RTD officials say they are obligated by federal law to pay Owens Corning “fair market value” for the site and help relocate the manufacturing operation.
Owens Corning executives say that if the company is not “made whole” by RTD in an acquisition, it may have to shutter the plant.
“It will cost close to $80 million to move” the manufacturing operation and take three years, Owens Corning Vice President Mike Burton told RTD officials at a public meeting Thursday night. “In order to stay in the community, we require fair and equitable compensation.”
Only as a “last resort” will Owens Corning consider shutting down the roofing operation, said Burton, who traveled to Denver from the company’s Toledo, Ohio, headquarters to attend the meeting.
Workers from the factory, and their family members, spoke of fears that the plant will be closed and not relocated if RTD acquires the property.
“This is the wrong location; this is the wrong time,” said R.J. Fernandez, 38, a 17-year employee of Owens Corning, about the proposed rail maintenance center. “We need to look at finding a different location.”
“If you put it somewhere else, we could actually gain 300 jobs,” said Jackie Brinton, wife of a 27-year Owens Corning employee, in pleading with RTD to build the maintenance center in a location where factory jobs would not be lost. “We need manufacturing jobs so we have diversification of our economy.”
“Please reconsider another site and not put at risk these two world-class facilities,” added Daniel Frayre, who has worked at Owens Corning for 26 years. He now heads a nearby Owens Corning asphalt plant which supplies that material to the roof shingle production line.
Bill Shockley, plant leader of the combined roofing products and asphalt operation, said Owens Corning spends $60 million a year buying raw materials and other supplies and services from as many as 200 businesses in the area. The financial health of those companies is threatened by RTD’s plan as well, Shockley said.

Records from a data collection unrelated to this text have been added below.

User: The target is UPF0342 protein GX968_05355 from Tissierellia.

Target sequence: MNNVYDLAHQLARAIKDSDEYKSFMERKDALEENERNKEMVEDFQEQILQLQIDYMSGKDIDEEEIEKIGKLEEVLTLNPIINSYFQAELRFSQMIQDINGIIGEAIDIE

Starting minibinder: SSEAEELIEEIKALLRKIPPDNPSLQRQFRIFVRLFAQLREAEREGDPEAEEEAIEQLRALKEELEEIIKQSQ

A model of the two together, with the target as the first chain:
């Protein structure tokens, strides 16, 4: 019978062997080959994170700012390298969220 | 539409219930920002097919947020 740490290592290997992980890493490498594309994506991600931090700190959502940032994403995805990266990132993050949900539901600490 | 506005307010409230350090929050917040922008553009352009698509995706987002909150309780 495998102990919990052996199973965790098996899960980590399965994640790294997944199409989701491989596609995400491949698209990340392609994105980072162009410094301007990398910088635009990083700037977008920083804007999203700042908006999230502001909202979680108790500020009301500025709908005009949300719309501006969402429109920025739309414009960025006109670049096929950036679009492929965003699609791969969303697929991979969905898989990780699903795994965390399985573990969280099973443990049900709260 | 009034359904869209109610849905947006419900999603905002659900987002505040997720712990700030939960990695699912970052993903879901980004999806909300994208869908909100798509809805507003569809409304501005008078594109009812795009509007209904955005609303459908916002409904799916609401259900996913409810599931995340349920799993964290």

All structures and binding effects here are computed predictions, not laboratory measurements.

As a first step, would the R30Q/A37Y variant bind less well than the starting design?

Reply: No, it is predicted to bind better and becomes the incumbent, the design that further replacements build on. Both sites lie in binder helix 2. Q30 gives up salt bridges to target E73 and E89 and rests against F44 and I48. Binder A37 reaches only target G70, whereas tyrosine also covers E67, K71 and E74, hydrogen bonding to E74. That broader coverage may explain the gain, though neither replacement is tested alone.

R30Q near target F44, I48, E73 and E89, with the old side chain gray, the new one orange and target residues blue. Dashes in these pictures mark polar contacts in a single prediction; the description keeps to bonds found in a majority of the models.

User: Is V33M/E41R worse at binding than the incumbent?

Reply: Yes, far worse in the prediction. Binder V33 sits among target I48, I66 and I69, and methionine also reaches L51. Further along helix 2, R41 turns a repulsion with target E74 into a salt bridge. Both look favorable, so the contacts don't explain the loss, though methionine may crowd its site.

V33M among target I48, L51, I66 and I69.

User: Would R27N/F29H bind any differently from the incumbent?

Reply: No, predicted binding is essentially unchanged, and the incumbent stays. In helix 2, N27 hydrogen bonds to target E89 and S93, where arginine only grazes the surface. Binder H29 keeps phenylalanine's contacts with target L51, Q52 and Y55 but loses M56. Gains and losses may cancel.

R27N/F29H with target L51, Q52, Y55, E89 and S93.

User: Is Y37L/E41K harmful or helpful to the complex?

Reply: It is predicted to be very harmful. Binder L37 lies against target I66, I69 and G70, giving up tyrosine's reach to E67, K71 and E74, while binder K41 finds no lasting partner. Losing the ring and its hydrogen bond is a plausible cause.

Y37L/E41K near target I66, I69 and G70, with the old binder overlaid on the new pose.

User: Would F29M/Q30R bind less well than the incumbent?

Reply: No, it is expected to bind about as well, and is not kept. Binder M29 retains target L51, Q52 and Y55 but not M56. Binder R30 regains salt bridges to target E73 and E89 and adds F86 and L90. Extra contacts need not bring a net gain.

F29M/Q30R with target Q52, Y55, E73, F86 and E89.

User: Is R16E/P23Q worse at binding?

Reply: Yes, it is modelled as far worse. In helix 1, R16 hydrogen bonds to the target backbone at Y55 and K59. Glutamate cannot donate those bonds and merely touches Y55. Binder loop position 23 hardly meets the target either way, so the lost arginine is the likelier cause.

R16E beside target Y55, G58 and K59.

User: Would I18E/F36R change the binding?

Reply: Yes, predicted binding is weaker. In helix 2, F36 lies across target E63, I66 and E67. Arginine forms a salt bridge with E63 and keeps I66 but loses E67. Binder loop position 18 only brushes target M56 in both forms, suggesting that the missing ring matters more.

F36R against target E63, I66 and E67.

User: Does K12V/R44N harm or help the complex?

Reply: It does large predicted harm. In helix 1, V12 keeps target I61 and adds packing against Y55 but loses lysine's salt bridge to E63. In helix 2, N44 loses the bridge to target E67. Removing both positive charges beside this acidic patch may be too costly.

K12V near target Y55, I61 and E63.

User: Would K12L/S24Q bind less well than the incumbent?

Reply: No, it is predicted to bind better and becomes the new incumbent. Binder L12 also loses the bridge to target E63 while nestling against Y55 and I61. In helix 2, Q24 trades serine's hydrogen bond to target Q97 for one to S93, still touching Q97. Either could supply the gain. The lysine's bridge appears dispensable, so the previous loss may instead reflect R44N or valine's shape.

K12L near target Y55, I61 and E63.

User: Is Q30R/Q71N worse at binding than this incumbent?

Globeville resident Elia Fisher was one of the few speakers at Thursday’s meeting who supported construction of the rail maintenance center on the Owens Corning site.
“I feel looking at another location would further delay the buildout of FasTracks,” Fisher said.
RTD will not be able to do its own detailed analysis of the cost of relocating Owens Corning until this fall, after an environmental study of the Gold Line train and the rail maintenance center is completed, said Liz Telford, RTD’s manager on the Gold Line project.
“We want to work with RTD,” said Owens Corning’s Burton. “We want them to understand our business.”